Statistics is the study of collecting, summarizing, and analyzing data. The subject can be broken down into three parts: sampling methods, descriptive statistics, and inferential statistics. The sampling method is crucial because it teaches you how data is collected to make credible conclusions and helps to conduct further analysis. Descriptive statistics are used to summarize or highlight important aspects of the data collected. Like using graphs or calculations to solve the problem are all forms of descriptive statistics. Finally, infernal is about making predictions from the data. Other topics in statistics are skewness, regression, analysis of variance, and kurtosis, which are all part of statistical data. The statistic is used for experimental design to collect data, distribute our ability, group differences, dimensions reductions, and visual communication.
In computer science, statistics is used for data mining, speech recognition, vision and image analysis, data compression, understanding algorithms, network, and traffic modeling.
Calculus is just one of those subjects you can’t dodge. For intense math, majors like computer science or engineering. Calculus is a prerequisite, and to even get to this point, you must have advanced knowledge in math. Students will have needed to take 3 semesters of calculus to prepare for computer science. Calculus is an ever-changing mathematical study once called infinite math. The mathematical study examines continuous change, specific problems like properties, integrals, and derivatives of functions.

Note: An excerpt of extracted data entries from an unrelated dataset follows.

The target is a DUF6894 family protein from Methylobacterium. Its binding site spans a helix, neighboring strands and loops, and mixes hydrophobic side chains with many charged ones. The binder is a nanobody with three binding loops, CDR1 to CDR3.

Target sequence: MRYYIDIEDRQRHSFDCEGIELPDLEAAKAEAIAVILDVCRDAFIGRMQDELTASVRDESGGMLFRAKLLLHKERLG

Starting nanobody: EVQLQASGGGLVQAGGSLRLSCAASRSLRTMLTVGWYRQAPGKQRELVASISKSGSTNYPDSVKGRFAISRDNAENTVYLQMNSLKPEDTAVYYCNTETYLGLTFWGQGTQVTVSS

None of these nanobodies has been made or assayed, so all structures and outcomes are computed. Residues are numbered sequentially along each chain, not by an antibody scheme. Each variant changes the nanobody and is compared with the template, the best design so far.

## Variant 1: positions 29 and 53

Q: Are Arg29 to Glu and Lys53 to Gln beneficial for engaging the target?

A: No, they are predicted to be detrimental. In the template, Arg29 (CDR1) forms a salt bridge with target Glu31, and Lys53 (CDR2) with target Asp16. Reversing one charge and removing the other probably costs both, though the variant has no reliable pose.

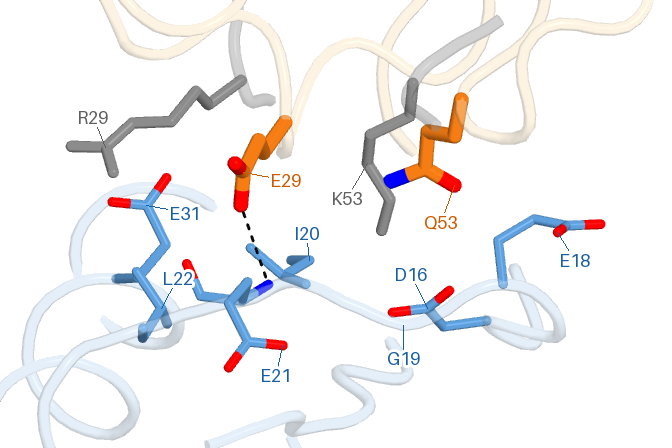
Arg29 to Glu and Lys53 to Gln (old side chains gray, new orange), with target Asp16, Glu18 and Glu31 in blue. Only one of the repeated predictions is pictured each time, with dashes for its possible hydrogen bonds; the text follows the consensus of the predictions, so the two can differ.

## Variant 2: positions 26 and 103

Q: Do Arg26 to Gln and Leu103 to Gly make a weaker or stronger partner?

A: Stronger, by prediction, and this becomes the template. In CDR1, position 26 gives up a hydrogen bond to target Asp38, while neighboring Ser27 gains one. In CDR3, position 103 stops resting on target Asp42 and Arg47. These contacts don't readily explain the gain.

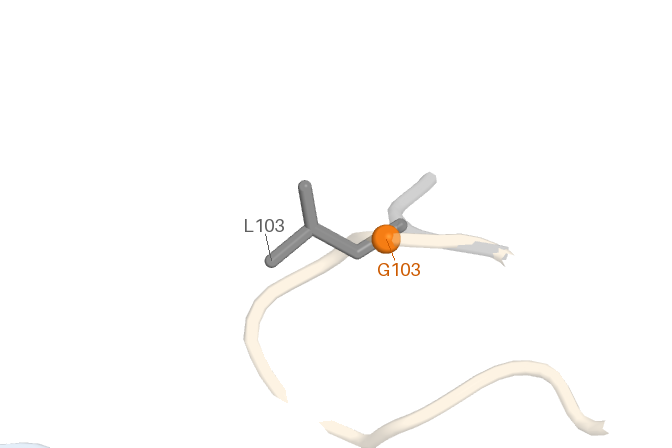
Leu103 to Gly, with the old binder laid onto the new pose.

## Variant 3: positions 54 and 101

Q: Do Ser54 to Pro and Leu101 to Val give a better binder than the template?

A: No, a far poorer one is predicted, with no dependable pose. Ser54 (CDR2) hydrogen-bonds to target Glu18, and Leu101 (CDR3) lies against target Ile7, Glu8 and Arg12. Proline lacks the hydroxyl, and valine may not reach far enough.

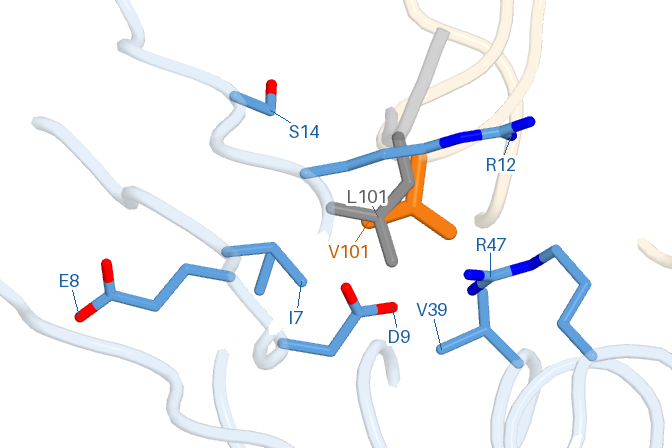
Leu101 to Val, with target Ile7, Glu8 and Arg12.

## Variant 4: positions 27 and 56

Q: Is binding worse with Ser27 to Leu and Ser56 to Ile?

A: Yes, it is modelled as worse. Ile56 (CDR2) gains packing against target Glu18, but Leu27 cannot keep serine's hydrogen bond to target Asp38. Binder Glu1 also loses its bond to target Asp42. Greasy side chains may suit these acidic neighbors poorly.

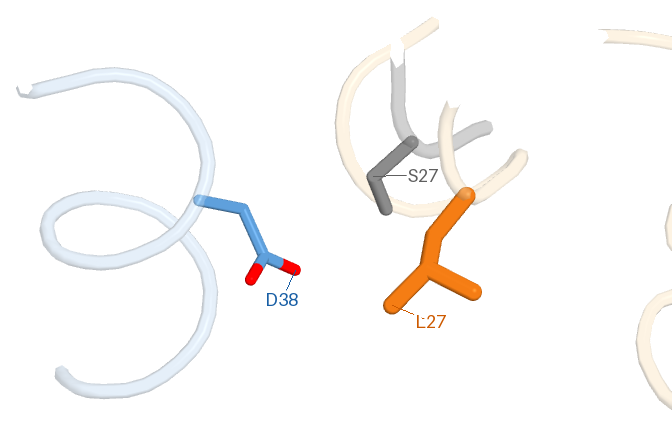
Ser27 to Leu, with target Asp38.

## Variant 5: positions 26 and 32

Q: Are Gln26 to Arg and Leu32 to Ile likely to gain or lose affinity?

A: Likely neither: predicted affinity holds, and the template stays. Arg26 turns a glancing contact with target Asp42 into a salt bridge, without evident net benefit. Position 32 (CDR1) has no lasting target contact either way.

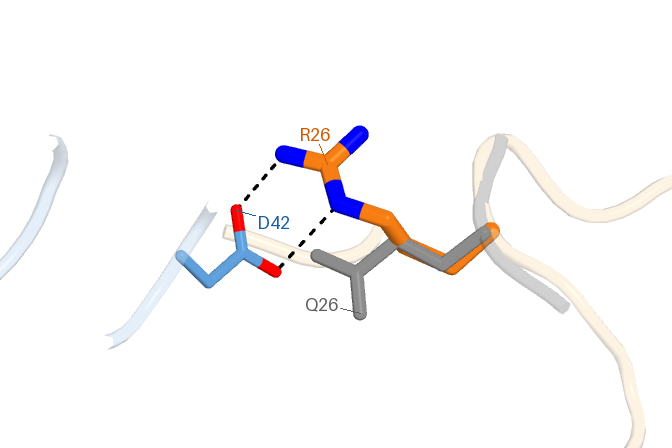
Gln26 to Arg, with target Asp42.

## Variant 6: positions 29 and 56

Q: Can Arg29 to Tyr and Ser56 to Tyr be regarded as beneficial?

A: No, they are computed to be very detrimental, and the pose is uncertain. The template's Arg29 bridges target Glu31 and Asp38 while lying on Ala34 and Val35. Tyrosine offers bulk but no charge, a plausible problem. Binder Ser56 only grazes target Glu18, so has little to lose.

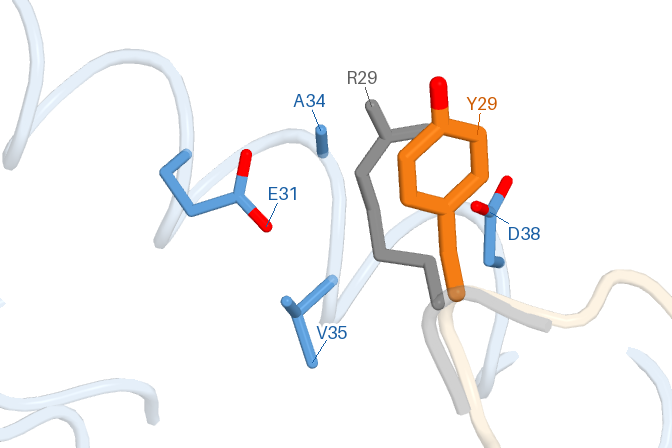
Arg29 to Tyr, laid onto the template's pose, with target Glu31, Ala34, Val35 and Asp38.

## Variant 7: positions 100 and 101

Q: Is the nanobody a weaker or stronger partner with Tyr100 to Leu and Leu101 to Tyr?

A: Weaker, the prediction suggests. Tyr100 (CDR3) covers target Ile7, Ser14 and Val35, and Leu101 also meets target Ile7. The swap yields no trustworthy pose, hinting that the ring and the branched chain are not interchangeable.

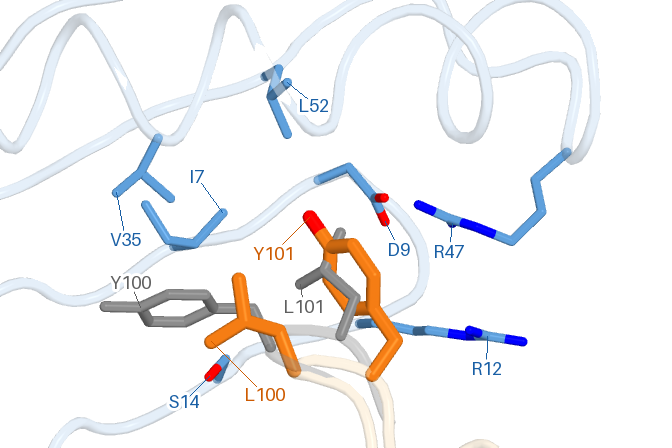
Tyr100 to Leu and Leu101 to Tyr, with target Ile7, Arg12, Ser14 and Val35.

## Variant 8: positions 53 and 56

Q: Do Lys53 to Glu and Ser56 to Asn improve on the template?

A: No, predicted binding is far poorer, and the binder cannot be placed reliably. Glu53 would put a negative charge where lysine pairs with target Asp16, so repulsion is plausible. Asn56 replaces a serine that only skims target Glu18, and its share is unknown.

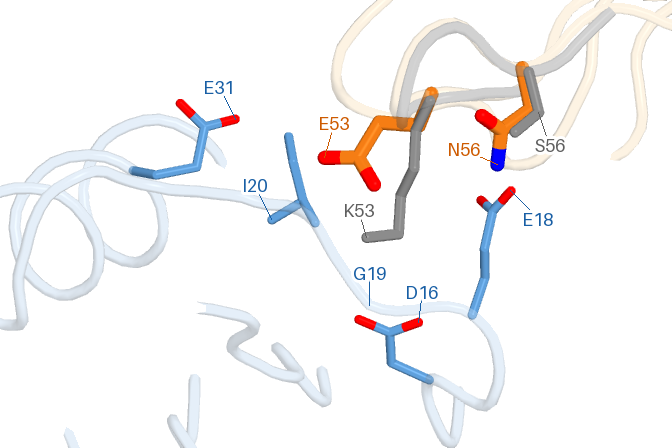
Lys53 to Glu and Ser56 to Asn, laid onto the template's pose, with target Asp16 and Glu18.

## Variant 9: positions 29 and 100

Calculus 1 introduces calculus, which examines the function of a single variable, variable, rate, and change. Students will learn how to calculate the rapid rate of a change in an instant problem rate of a change through the derivative and solve the accumulation of a function over a specific interval. Major topics that are covered in calculus are differential calculus and internal calculus. Differential calculus deals with the continuous state of change and the slope of a curve. Internal calculus explicitly examines the accumulation of qualities and areas of curves. In computer science, calculus is used to create graphs and visuals, simulations solving applications, coding in applications design and analyze algorithms, and statistic solvers.
5- Discrete Math
Discrete math is the study of discrete objects. Discrete math covers images, graphs, and statements of logic, number theory, recurrences, and probability. Discrete math is a perfect introductory start to computer science because it’s used in many areas like Computer architecture, algorithms, databases, programming, machine learning, operating systems networks, and computer security. Full mastery of problem-solving is critical in computer science. When you finally get to composing more complicated software, you’re going to have to know how to think out-of-the-box. For students who enjoy problem-solving, thinking abstractly, and just solving the problems through showing more work and explain it, then discrete math is perfect. Grow your knowledge with this entry-level course for computer science.